_PROBLEM DETAILS_: Take the line containing "Ile47→Leu beside target" and all lines after it to the end of the records, and output them exactly.

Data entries
=== Section Start ===
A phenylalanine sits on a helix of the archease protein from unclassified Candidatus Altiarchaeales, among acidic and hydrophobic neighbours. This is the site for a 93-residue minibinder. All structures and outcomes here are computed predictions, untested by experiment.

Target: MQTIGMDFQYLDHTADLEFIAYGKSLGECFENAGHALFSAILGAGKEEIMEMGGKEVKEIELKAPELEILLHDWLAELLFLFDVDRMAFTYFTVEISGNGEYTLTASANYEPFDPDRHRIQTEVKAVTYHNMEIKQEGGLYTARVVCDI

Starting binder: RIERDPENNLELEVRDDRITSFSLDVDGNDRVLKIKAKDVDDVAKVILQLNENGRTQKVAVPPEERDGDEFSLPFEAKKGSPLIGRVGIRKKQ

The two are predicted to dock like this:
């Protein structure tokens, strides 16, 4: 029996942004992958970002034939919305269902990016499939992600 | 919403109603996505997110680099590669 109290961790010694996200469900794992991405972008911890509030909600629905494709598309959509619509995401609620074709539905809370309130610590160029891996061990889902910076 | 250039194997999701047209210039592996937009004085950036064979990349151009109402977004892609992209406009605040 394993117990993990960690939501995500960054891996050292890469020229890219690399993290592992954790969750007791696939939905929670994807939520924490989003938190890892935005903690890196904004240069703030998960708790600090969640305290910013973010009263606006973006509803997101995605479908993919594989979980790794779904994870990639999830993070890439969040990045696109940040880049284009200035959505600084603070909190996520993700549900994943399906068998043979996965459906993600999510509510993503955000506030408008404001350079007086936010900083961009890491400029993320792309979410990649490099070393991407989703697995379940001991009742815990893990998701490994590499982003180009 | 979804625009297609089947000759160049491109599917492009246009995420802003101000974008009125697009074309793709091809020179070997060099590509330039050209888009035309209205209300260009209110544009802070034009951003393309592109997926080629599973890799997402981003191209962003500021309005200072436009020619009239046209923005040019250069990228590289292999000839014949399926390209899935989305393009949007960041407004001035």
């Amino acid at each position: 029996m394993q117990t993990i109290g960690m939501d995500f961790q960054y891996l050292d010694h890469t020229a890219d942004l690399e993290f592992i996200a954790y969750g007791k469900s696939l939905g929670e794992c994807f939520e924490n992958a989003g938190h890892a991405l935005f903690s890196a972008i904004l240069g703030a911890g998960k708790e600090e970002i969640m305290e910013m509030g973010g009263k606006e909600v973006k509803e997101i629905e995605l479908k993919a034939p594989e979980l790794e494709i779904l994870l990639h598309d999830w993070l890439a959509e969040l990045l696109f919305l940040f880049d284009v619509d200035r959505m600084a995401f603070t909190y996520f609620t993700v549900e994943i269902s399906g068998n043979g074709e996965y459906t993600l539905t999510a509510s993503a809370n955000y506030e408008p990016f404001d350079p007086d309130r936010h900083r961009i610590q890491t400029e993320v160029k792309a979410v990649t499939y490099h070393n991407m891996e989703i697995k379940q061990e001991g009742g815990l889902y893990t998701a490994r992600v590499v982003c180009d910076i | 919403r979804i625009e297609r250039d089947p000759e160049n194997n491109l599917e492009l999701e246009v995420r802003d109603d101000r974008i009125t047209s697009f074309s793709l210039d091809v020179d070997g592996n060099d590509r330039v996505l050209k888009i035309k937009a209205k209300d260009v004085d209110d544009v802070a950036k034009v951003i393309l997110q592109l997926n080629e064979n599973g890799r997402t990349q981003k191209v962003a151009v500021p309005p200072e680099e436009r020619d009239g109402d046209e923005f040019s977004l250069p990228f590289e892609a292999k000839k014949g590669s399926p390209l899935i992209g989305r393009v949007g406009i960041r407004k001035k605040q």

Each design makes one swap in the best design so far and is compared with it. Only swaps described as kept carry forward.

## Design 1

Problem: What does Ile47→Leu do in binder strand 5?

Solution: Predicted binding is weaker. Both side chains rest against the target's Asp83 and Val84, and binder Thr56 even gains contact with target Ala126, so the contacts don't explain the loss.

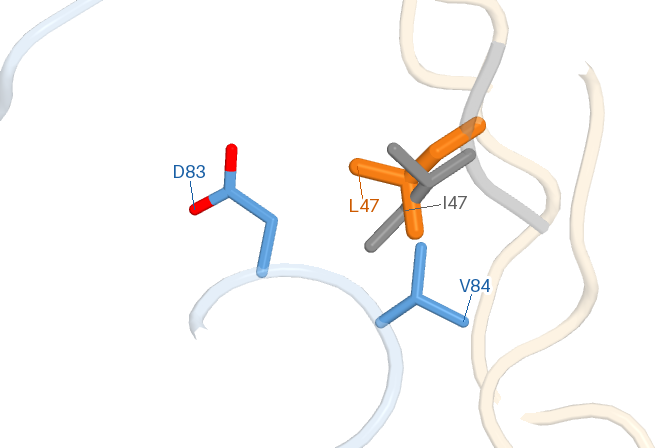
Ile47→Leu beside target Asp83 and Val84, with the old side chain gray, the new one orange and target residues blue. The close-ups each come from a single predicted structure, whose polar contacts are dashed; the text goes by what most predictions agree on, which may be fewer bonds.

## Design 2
=== Section End ===
_ANSWER_:
Ile47→Leu beside target Asp83 and Val84, with the old side chain gray, the new one orange and target residues blue. The close-ups each come from a single predicted structure, whose polar contacts are dashed; the text goes by what most predictions agree on, which may be fewer bonds.

## Design 2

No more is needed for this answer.